Es ist an sich kein Kompliment, wenn man jemandem sagt, er habe ein Spatzenhirn. Wer allerdings um die Intelligenz und die Fähigkeiten von Vögeln weiss, könnte sich über eine solche Aussage sogar freuen. Besonders interessant für die Forschung sind in diesem Zusammenhang Brieftauben. Alleine schon deshalb, weil sie an Menschen gewohnt und handzahm sind. Es gibt unendlich viele Versuchsreihen, in denen Wissenschaftler untersucht haben, woran sich Brieftauben bei ihrem Flug orientieren. Vieles wurde vermutet und einiges wurde bewiesen. Zu hundert Prozent weiss man aber immer noch nicht, wie die Vögel jeweils den Heimweg finden. Eine Rolle spielen fast sicher der Stand der Sonne, der Erdmagnetismus, der Geruchssinn, das Gehör, aber auch die Orientierung an der Landschaft und an Gebäuden. Alles Faktoren und Fähigkeiten, die die Tauben wohl in Kombination nutzen. So finden sie auch dann noch den Weg, wenn etwas davon wegfällt.

Dass sich Brieftaubensportler für solche Forschungen besonders interessieren, liegt auf der Hand. Trotzdem: Allfällige Störungen bei Wettflügen können damit nur selten wirklich erklärt werden. Solange man nicht genau weiss, wie sich die Vögel orientieren, kann man auch nicht sagen, was sie aus dem Konzept bringt.

Es gibt noch viele andere erstaunliche Fähigkeiten, über die diese intelligenten Vögel verfügen. Auch wenn ein Taubenhirn nur so gross wie eine Fingerspitze ist. Bereits in früheren Ausgaben der «Tierwelt» (Nr. 17 und 19/2012) haben wir über den Versuch des Neuseeländer Psychologen Damian Scarf berichtet, der Tauben im Rahmen seiner Masterarbeit das Zählen beibrachte. Zuerst lernten die Tauben bis drei zu zählen, was sie bald mit einer Sicherheit von bis zu 90 Prozent konnten.

Wie viele Viereckchen liegen da?
Die komplexeste Aufgabe bestand darin, von zwei Abbildungen mit einer unterschiedlichen Anzahl Viereckchen jene herauszupicken, auf der weniger Viereckchen zu sehen sind. Etwas, was auch ein Mensch nicht auf Anhieb kann. Sogar bei hohem Schwierigkeitsgrad trafen die Tauben bei diesem Experiment in 70 bis 90 Prozent der Fälle die richtige Wahl. Unsereins muss zählen, um die kleinere Anzahl Viereckchen mit Sicherheit angeben zu können. Da stellt sich die Frage: Zählt die Taube auch oder schätzt sie das Ergebnis?
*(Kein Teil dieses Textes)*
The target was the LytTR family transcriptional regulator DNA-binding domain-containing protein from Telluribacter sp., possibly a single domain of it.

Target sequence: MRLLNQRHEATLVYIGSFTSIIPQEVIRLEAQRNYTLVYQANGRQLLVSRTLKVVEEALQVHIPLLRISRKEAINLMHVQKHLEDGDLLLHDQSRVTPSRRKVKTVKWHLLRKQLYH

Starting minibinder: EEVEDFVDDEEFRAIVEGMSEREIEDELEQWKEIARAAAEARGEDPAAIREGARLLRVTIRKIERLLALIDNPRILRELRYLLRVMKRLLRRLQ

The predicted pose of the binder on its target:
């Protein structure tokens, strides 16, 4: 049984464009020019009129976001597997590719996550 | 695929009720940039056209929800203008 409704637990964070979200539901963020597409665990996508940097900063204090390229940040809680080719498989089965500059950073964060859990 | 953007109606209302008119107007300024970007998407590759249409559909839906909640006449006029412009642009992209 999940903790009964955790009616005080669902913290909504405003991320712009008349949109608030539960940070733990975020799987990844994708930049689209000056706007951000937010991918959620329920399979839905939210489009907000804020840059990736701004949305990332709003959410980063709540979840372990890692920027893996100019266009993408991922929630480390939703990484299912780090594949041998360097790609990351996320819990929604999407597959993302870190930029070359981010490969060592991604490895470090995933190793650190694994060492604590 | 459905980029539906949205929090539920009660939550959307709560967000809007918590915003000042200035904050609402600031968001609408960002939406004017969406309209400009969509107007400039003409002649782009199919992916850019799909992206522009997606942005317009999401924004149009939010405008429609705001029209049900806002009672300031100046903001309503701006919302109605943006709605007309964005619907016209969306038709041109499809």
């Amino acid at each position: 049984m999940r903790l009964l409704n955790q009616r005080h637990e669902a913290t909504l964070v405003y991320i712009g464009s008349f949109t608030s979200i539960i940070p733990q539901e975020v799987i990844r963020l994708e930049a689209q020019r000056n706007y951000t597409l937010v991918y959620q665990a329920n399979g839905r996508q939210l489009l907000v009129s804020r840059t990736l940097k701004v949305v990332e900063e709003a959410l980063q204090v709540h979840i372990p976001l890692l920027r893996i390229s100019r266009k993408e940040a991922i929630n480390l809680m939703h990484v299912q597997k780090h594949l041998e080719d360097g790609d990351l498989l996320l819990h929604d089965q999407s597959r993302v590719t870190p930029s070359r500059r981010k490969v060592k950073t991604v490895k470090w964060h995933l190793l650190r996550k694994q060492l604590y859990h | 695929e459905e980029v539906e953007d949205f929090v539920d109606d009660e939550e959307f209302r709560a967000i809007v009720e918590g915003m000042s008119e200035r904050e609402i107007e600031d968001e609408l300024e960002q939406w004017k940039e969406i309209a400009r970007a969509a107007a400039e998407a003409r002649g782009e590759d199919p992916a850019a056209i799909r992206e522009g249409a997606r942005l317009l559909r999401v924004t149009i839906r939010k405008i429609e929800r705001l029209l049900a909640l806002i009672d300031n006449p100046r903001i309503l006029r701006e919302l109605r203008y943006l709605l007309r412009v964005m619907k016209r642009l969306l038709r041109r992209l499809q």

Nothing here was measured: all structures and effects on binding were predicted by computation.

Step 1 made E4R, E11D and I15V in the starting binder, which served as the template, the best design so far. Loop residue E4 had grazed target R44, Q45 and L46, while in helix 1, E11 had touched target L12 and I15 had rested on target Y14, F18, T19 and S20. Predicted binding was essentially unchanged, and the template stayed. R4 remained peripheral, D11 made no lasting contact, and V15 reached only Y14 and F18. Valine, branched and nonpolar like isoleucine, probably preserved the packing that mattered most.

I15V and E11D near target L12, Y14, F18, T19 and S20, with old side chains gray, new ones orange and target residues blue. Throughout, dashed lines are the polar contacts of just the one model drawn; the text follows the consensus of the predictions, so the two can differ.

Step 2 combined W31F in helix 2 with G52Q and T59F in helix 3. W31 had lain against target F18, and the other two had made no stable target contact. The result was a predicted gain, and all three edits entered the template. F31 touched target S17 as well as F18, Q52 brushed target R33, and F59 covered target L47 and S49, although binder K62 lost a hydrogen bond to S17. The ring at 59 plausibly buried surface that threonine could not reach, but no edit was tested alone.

Ebenfalls erforscht wurde, wie gut Tauben beobachten können. Dabei fand man heraus, dass sie Menschen voneinander unterscheiden können, sogar Gesichtsausdrücke erkennen, aber auch Buchstaben aus dem Alphabet. Sie schaffen es zudem, Bilder zu unterscheiden, zum Beispiel einen Monet von einem Picasso. Es heisst, dass sie sich bis zu 1800 verschiedene Bilder merken können.

Tauben erkennen Brustkrebs
Die neusten Forschungsergebnisse zu Tauben haben Wissenschaftler der US-amerikanischen Universitäten von Iowa und California letzten Herbst publiziert. Sie haben herausgefunden, dass Tauben durch Training krebsbefallene Zellen auf Röntgenbildern erkennen können. Konkret wurden die Vögel mit Futter dazu trainiert, Anzeichen von gut- oder bösartigem Gewebe auf Mammografie-Scans (Brustkrebsuntersuchung) und anderen Röntgenaufnahmen zu unterscheiden. Anfänglich hatten die Tiere Mühe damit, aber von Tag zu Tag steigerten sie ihre Trefferquoten. Innerhalb von 15 Tagen erhöhte sich die Trefferquote von 50 auf 85 Prozent. In einem Test mit vier Tauben lag der Wert sogar bei 99 Prozent. Damit waren die Ergebnisse so genau wie die eines Radiologen.

Es ist natürlich nicht vorgesehen, dass in Zukunft Brieftauben in den Labors die Röntgenbilder beurteilen. Die Ergebnisse dieser Forschung können jedoch unter anderem bei der Entwicklung von medizinischen Bildgebungs-, Bildverarbeitungs- und Bildanalyseprogrammen helfen.

Trainierte Tauben erkennen Krebszellen: Je nachdem, ob das Gewebe auf dem Bildschirm gut- oder bösartig ist, klicken sie auf den blauen oder gelben Balken.